Advancing sustainability with the integration of PV-wind system for electric vehicle charging with optimized MPPT hybrid DC-DC converter

Abstract

The accelerated adoption of electric vehicles (EVs) has improved fuel efficiency and eco-friendly transportation, yet it has also introduced challenges, notably the strain on power grids during peak hours. To address this issue, the proposed research has integrated hybrid renewable energy resources (HRESs) with EV charging. The research has focused on the fusion of hybrid energy system that has combined solar, wind and battery technologies. The novel aspect of this work has involved the implementation of an Improved zeta-cuk (IZC) converter, supported by a cascaded adaptive neuro-fuzzy inference system (ANFIS) for maximum power point tracking (MPPT). The proposed bidirectional switched inductor (SL) based improved zeta-cuk converter has enhanced system efficiency, stability and adaptability of PV-based EV charging. This setup has aimed to improve and stabilize the steady-state voltage at the converter output. Additionally, wind system utilizing doubly fed induction generator (DFIG) has been introduced.
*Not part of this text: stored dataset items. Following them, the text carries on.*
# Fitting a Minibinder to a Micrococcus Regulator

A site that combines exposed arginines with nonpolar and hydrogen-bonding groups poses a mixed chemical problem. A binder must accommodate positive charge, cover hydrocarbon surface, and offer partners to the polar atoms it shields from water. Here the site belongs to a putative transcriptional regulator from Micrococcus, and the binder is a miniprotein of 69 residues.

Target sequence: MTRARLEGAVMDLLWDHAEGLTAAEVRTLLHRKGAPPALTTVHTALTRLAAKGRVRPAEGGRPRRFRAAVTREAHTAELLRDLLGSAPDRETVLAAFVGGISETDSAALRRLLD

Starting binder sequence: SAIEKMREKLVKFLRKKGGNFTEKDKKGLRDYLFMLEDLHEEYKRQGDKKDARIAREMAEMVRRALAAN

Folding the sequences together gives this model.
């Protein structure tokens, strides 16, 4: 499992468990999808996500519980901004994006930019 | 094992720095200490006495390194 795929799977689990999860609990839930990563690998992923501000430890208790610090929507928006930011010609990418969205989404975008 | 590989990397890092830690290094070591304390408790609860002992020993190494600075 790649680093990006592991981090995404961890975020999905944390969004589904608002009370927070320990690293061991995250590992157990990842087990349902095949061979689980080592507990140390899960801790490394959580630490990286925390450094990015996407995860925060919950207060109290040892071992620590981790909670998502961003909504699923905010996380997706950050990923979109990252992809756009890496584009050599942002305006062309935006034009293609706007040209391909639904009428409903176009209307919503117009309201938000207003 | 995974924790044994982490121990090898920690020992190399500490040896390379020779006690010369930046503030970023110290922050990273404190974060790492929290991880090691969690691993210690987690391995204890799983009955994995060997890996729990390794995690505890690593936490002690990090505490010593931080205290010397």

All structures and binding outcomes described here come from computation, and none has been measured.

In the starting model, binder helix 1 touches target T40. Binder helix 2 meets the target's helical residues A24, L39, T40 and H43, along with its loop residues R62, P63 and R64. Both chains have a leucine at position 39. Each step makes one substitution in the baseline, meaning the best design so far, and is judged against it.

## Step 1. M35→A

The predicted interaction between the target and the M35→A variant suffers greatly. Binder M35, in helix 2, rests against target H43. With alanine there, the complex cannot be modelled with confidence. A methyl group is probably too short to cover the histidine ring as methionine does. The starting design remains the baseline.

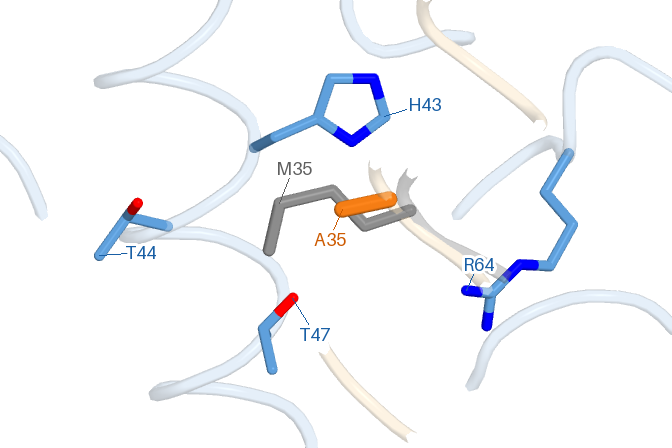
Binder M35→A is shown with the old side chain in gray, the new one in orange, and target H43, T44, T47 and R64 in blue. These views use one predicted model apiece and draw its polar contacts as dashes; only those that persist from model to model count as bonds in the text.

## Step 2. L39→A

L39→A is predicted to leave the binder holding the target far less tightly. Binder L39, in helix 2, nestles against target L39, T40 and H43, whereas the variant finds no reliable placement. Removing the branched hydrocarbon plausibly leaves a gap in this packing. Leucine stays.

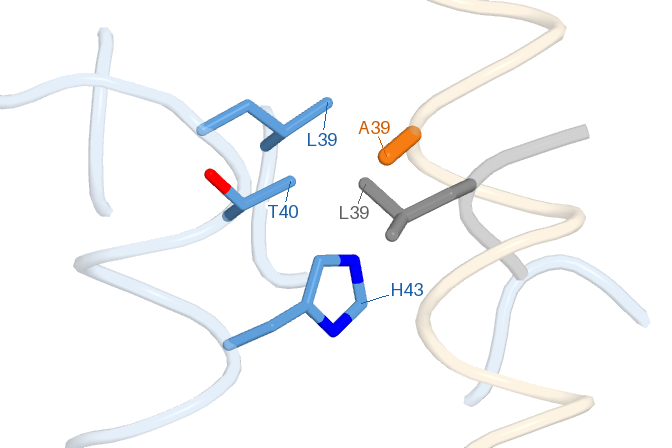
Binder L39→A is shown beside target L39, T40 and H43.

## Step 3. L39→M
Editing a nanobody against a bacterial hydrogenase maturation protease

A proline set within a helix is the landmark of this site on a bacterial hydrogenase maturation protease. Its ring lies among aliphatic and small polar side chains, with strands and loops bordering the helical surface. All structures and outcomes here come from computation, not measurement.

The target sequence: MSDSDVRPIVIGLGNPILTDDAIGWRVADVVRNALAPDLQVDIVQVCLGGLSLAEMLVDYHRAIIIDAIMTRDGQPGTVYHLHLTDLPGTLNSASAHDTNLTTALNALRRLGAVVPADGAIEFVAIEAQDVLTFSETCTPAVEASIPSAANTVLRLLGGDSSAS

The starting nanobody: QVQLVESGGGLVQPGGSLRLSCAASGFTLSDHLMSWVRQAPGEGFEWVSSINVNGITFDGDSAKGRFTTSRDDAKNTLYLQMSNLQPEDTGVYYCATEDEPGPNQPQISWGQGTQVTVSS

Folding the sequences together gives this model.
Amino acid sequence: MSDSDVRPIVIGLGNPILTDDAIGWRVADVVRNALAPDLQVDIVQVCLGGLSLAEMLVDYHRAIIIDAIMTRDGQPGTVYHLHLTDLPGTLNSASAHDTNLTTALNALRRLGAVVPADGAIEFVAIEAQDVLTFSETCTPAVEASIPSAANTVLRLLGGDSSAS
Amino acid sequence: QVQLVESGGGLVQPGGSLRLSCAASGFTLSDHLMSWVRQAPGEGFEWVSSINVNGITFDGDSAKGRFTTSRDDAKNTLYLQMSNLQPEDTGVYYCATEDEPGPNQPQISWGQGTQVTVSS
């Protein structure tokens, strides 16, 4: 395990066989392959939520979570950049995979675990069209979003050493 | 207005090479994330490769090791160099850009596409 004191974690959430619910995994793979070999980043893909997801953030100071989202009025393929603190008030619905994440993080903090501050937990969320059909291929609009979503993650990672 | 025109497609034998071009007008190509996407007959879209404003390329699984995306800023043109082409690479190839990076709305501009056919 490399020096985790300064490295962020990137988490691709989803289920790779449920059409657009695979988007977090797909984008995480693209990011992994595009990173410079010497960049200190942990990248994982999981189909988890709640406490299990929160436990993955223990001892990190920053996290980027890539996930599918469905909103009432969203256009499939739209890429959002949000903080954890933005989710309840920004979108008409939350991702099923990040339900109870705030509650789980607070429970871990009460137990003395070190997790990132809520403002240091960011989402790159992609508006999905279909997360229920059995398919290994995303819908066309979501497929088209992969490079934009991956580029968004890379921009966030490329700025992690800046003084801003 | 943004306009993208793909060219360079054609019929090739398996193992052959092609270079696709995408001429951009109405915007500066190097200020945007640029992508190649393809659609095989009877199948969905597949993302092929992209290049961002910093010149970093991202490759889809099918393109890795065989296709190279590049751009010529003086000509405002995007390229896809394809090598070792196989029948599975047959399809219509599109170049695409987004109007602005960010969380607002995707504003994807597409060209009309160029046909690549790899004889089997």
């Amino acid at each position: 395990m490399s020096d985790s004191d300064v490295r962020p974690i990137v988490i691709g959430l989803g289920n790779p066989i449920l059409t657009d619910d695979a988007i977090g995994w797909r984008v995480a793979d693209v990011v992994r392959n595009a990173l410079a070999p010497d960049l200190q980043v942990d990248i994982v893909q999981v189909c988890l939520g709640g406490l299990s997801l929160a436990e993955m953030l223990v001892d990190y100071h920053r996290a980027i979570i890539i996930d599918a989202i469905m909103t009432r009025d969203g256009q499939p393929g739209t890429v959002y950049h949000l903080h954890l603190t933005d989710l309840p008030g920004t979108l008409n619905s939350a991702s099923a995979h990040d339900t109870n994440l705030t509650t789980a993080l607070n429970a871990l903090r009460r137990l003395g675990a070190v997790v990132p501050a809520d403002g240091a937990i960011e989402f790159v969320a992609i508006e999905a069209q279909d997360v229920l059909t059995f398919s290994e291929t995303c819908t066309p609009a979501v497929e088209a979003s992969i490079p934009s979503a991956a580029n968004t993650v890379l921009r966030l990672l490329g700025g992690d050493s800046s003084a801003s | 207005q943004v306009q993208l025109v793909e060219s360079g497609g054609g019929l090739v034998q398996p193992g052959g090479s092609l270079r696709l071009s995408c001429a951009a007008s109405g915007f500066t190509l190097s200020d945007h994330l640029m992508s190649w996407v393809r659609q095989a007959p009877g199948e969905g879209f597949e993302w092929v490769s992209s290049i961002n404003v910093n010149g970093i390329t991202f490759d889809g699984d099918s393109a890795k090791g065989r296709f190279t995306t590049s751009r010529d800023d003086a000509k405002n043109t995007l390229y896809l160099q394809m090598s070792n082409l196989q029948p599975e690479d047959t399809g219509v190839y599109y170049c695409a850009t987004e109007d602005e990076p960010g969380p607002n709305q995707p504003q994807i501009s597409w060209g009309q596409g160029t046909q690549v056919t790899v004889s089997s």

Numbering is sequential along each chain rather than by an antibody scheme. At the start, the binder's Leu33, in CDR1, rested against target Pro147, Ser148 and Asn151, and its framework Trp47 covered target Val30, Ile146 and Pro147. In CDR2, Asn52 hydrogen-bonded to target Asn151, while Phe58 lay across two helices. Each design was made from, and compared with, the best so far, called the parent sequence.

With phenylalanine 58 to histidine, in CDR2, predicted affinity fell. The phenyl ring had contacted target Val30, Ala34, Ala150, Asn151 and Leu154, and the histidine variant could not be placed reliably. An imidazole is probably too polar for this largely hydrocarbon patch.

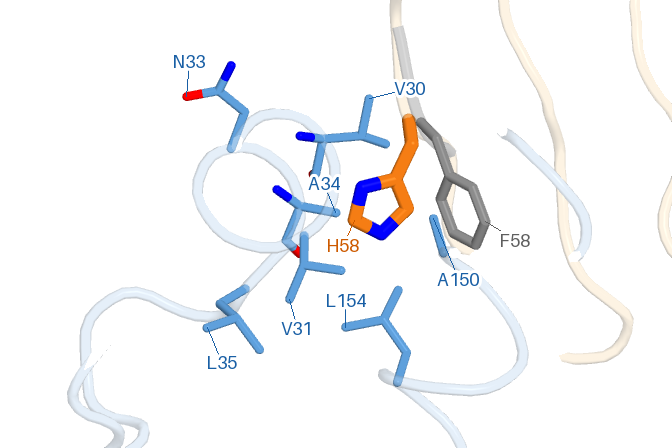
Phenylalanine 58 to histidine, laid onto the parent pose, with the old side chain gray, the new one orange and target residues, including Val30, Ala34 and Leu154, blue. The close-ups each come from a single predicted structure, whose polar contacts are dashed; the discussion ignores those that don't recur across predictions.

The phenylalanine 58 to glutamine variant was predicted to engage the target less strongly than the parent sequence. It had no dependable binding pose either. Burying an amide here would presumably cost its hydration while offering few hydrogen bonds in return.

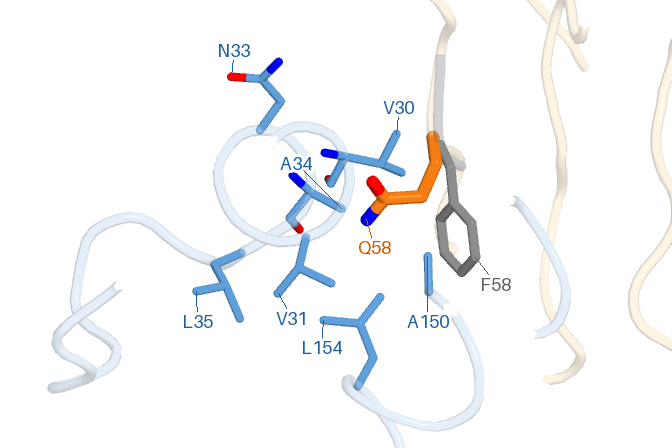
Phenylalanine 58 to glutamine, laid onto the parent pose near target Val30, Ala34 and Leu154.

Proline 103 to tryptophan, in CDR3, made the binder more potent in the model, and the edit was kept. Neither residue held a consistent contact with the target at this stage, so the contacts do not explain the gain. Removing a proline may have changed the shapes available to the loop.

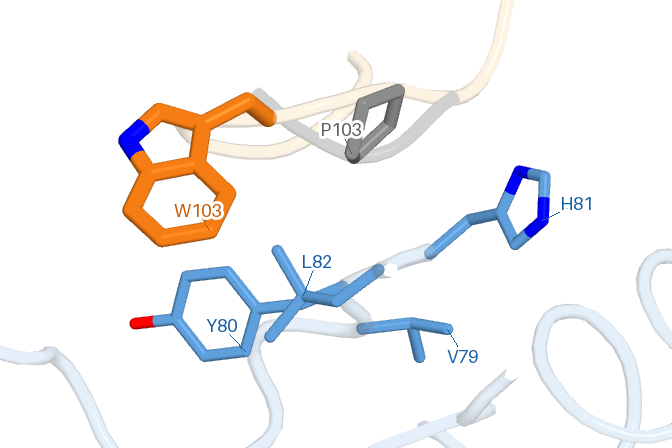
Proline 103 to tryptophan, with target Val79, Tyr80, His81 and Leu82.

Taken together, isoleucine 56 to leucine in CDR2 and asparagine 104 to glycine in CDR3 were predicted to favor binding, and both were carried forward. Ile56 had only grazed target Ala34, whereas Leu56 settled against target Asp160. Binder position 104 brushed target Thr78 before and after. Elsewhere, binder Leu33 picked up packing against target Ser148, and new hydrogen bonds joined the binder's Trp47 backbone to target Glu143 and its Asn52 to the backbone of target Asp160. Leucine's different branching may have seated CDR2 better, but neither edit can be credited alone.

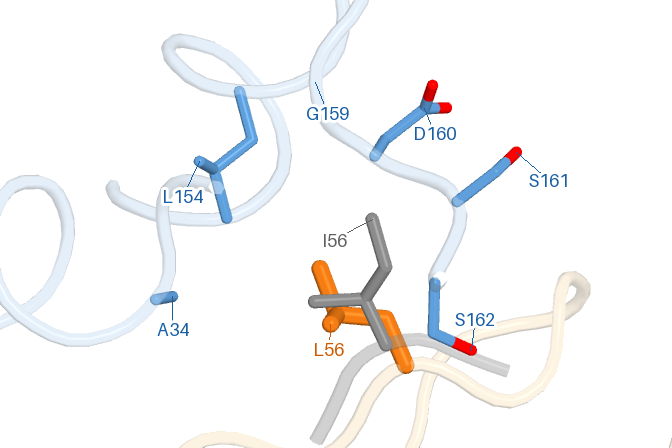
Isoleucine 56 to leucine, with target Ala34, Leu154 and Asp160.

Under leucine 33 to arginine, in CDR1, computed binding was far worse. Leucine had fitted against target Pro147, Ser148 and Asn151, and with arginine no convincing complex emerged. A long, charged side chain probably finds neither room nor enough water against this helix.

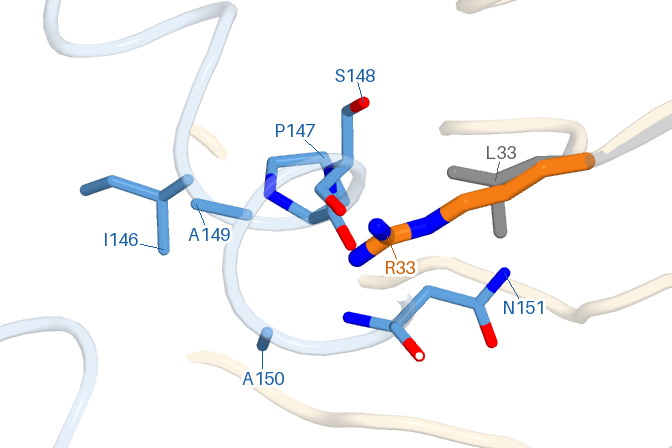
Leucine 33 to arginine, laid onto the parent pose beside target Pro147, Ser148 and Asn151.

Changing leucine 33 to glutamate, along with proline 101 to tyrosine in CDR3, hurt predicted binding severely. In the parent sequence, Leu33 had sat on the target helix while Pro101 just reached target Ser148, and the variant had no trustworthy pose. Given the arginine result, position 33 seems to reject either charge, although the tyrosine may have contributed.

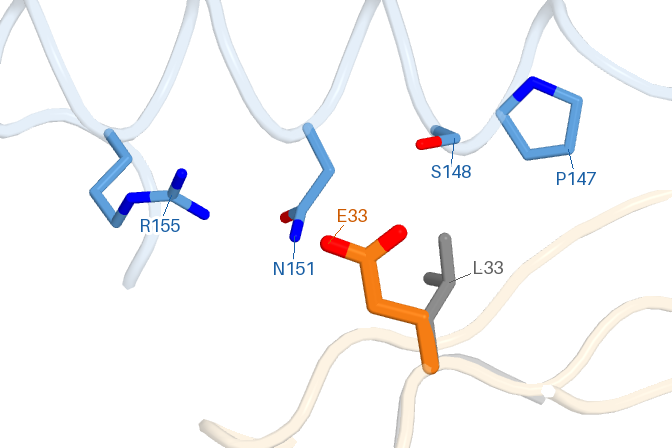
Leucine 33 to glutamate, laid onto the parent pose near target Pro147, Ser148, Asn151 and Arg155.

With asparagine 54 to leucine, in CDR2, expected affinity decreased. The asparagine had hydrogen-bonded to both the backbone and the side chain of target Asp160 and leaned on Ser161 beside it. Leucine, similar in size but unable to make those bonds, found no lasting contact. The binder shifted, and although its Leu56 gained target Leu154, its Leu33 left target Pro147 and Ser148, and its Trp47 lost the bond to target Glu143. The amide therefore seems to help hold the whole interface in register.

A proportional integral (PI) controller has ensured stable voltage levels across various operational scenarios. The grid system has been incorporated as a complementary power source, providing electricity when the output from RES has been insufficient. A novel adaptive hybrid control (AHC) algorithm has been developed to manage power flow and EV battery charging by switching between PV, WECS and grid power. The validation process has been carried out using MATLAB revealing a converter efficiency of 95.86%, coupled with a notable reduction in total harmonic distortion (THD) to 2.34%, confirming the effectiveness and feasibility of proposed hybrid energy system.